Editor & Publisher Editor Mark Fitzgerald notes that with the departure of Rusty Coats from E.W. Scripps and the newspaper industry, "that's two Internet thinkers gone from the business in this young year. E&P's current Editor of the Year departed Gazette Communications in Cedar Rapids, Iowa for a digital startup in D.C."
The Editor of the Year, of course, is Steve Buttry, whose wife, Mimi Johnson, perhaps, wrote the best account of his journey to the exit door.
If you add just more weeks to Fritzgerald's timeline, you also get to Rusty Coats' spouse, Janet Coats, who left her job as executive editor of the Tampa Tribune in December to move to Knoxville to be with her husband. She was an innovative and forward-thinking editor who guided the newspaper through a brutal reorganization.
The departures of these three and those that came before them may be a clue of the upheaval and human stress at the epicenters of change in the newspaper business, those stress points where the traditional business print model and what must be the future digital-based business model most forcibly collide.
The three are part of a growing list of people I've drawn inspiration and copied "best dish" recipes from for years who have exited the newspaper business. Most have retained their love of the news business or journalism, but have moved on from "the paper." They were the pioneers pushing, pulling, cajoling their organizations and the entire industry to move into the uncharteed future. For example, Rusty Coats' colleagues in the Newspaper Association of America's Digital Media Federation voted him their "Online Innovator" in 2005.
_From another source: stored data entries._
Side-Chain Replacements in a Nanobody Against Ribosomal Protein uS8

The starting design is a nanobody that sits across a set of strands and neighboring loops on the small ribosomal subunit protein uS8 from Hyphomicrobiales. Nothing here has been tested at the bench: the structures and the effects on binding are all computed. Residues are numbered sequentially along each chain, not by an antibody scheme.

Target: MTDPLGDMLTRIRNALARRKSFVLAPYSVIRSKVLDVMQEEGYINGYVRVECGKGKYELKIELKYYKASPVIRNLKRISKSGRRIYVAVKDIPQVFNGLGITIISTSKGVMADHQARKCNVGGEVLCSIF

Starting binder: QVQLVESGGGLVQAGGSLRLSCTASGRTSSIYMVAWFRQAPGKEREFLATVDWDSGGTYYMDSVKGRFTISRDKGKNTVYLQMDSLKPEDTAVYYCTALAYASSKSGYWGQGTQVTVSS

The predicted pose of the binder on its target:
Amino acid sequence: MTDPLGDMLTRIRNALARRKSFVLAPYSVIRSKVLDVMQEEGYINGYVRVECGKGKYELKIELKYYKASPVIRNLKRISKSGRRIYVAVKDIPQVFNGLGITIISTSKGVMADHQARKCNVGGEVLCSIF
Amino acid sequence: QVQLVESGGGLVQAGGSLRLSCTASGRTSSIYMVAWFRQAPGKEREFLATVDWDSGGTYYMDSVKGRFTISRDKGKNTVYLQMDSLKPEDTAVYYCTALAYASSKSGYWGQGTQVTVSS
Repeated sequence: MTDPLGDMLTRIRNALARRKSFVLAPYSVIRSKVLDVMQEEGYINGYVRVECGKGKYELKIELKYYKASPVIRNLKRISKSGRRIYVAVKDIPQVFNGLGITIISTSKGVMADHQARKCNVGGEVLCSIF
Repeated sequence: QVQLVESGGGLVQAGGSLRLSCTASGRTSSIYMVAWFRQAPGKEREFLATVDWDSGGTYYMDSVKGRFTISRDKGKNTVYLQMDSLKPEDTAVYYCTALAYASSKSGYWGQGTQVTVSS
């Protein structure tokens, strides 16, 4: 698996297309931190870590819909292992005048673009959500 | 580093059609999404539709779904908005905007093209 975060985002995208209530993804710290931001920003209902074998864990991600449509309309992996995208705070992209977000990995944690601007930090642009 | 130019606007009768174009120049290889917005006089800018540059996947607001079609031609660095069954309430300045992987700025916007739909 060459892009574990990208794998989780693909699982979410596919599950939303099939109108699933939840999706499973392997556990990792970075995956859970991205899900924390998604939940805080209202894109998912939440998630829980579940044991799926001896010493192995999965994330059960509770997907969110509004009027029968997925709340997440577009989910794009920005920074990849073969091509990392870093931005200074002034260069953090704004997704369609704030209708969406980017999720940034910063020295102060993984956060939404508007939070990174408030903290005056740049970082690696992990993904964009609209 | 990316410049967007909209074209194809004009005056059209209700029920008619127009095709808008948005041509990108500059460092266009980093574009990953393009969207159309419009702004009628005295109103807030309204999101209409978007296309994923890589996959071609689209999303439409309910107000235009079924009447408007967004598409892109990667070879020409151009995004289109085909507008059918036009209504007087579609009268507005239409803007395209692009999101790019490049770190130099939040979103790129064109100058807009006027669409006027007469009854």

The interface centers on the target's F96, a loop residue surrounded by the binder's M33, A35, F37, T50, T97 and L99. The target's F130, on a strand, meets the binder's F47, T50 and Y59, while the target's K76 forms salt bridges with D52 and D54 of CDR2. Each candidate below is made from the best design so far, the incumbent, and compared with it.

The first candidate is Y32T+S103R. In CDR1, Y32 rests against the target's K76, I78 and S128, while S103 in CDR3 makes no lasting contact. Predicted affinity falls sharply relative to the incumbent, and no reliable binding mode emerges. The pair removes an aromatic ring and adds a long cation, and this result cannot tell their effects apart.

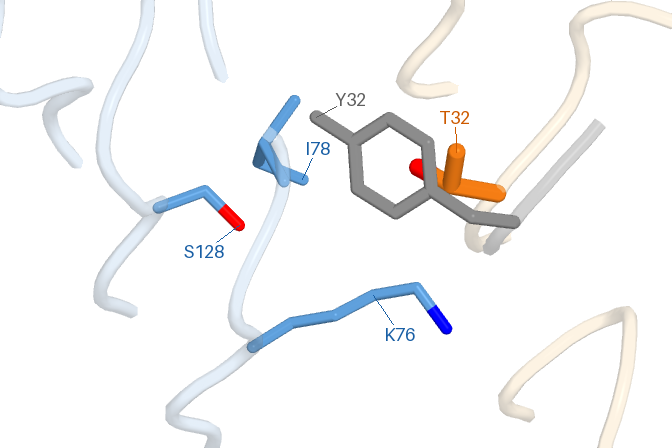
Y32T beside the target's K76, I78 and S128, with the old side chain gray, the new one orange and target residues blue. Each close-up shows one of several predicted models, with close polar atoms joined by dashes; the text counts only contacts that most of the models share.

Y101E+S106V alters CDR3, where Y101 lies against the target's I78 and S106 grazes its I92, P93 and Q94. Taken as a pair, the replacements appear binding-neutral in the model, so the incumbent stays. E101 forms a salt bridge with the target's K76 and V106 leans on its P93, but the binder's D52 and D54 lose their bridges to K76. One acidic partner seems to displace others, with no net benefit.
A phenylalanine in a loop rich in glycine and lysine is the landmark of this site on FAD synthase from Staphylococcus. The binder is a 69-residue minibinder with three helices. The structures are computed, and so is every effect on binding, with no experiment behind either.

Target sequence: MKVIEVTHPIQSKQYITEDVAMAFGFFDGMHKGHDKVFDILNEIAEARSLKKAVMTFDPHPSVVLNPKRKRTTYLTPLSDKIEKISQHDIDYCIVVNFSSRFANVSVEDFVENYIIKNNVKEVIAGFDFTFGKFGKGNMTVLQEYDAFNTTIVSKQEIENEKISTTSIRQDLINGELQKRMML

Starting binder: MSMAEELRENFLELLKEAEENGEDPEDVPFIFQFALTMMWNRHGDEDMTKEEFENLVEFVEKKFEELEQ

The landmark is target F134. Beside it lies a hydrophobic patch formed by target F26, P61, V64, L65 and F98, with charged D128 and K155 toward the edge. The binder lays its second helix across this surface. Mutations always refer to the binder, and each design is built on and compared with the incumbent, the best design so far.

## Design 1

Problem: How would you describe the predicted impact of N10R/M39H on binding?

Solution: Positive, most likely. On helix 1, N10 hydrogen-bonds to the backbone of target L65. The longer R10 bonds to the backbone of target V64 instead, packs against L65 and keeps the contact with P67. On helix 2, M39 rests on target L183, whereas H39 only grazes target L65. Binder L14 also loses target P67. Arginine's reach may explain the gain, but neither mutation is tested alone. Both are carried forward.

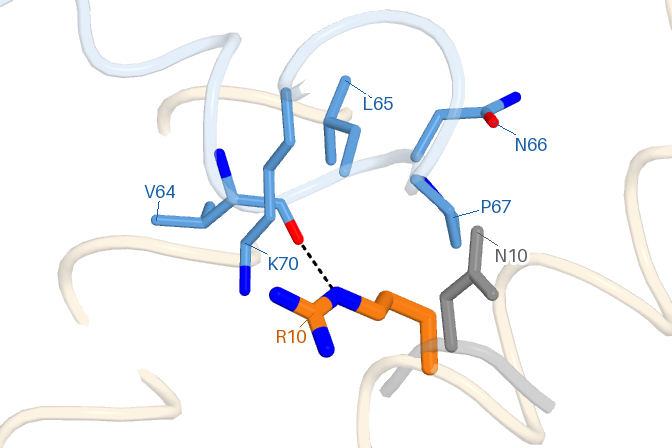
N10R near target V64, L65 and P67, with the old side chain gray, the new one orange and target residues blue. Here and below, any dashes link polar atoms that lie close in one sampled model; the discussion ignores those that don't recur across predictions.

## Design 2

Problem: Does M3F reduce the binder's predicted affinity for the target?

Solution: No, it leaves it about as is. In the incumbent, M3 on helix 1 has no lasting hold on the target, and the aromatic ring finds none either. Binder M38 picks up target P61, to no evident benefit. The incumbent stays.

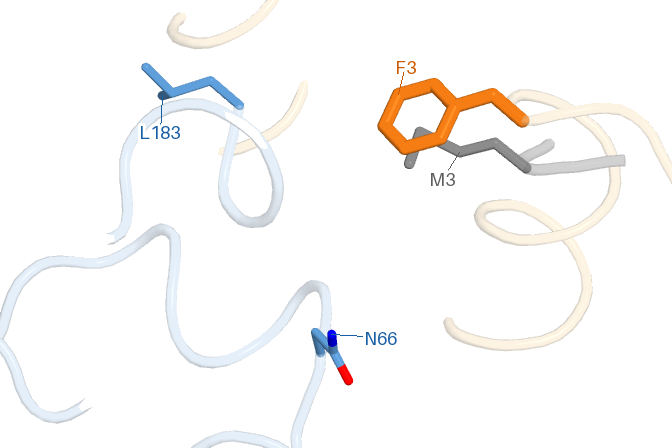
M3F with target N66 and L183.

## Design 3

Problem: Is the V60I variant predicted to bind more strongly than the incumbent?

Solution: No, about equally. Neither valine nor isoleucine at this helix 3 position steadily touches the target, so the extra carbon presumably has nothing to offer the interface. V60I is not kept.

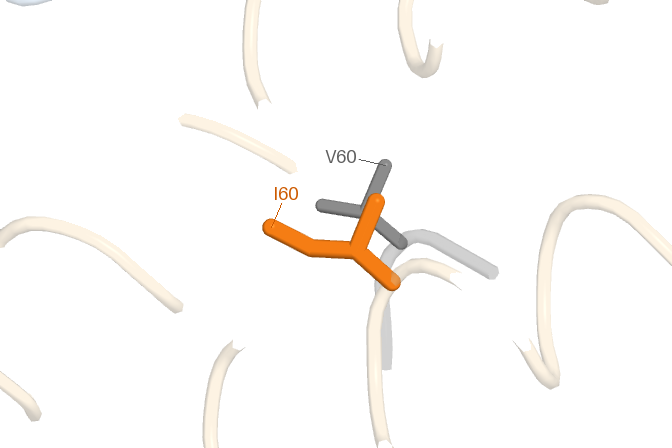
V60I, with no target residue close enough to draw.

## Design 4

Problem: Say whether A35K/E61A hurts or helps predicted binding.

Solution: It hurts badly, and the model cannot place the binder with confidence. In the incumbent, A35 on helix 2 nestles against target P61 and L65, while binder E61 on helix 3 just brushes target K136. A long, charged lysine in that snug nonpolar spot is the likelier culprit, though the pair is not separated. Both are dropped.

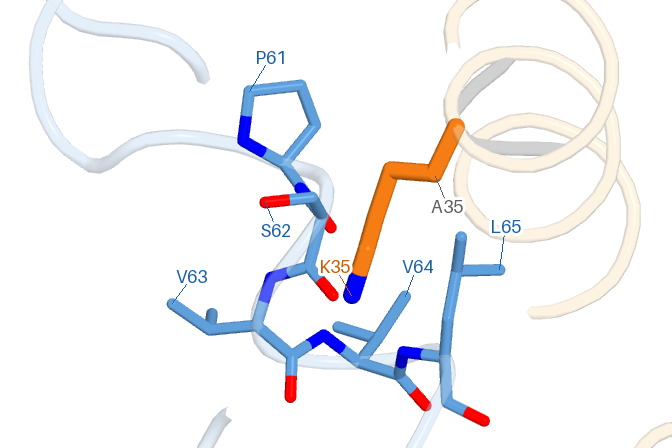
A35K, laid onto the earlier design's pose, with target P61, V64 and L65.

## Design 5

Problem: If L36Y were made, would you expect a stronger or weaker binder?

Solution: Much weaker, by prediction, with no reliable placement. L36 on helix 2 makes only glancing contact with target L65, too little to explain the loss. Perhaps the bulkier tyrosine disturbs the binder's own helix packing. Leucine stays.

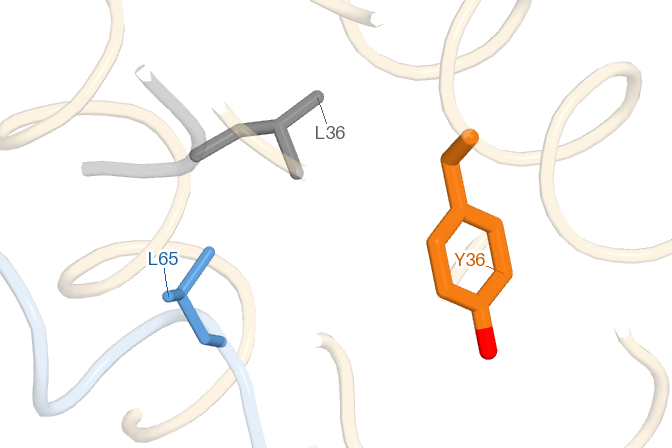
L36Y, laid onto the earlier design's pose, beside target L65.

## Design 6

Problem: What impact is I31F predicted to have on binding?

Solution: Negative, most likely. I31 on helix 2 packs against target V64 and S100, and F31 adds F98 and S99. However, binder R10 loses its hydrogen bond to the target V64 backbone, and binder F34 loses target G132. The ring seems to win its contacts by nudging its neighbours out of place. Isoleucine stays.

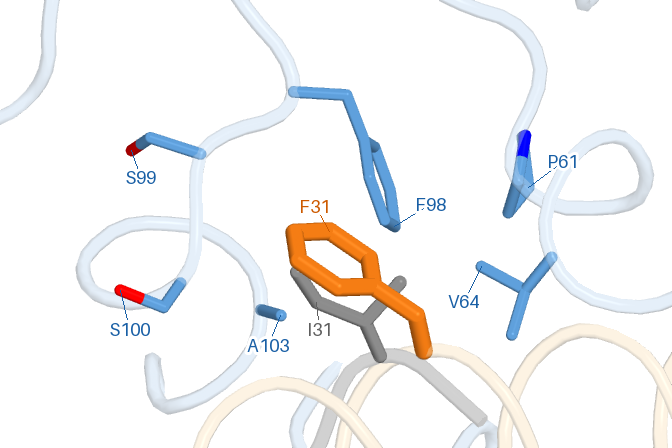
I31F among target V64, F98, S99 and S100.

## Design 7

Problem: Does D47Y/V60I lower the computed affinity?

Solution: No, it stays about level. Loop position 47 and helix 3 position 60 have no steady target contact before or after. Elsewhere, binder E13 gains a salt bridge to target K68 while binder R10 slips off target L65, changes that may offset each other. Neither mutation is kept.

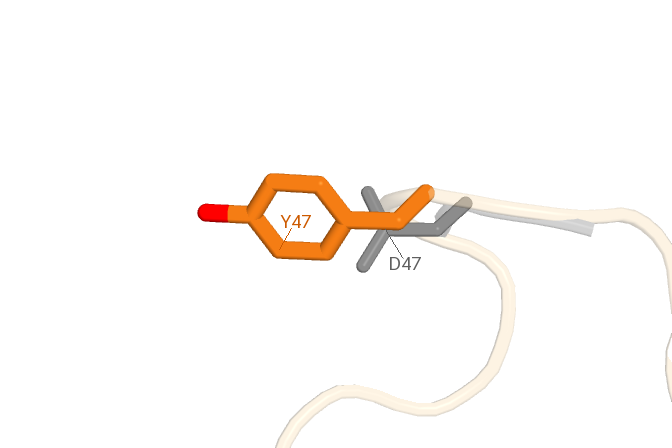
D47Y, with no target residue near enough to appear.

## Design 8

These, like those before them, began as print journalists and who became leading digital news thinkers and leaders and doers before moving on. They will be missed from an industry that badly needs them. Yes, there are young people in the newspaper industry with energy and drive and ideas and optimism for its future. There are a handful I could name in my own newsroom and several more scattered about the building, which houses both the Knoxville News Sentinel and the E.W. Scripps' newspaper division's corporate interactive group. Smart, talented, and committed people seeing a future.
But there's a grim reality as well. In a recent NewsU.org seminar Mark Briggs, who himself left newspapers for a news related startup, noted "culture eats strategy for lunch" and "when you bring change back to an organization, the organization's first instinct is to crush the change."
Many interesting things are happening at newspapers and they are evolving, but the incubators for the news forms of the future seem to be occurring outside the walls of traditional media companies. The really interesting things in digital news and information are happening everywhere from behemoth Google to small startups like Dave Cohn's Spot.Us or Michael van Poppel's BNOnews. It's harder to find truly innovative efforts at traditional media companies, particularly their flagship nameplates.
Among the start-ups, some of the innovation is ironically being nurtured from fortunes made in traditional media, like the Knight Foundation's initiatives. Janet Coats' new role is developing a program to fund innovative New Media journalism for the Patterson Foundation in Sarasota, Fla., which recently received a fresh $200 million in an estate settlement.
It will be interesting to see where these pioneers cut new trails. Best of luck to them. All us journalists need it.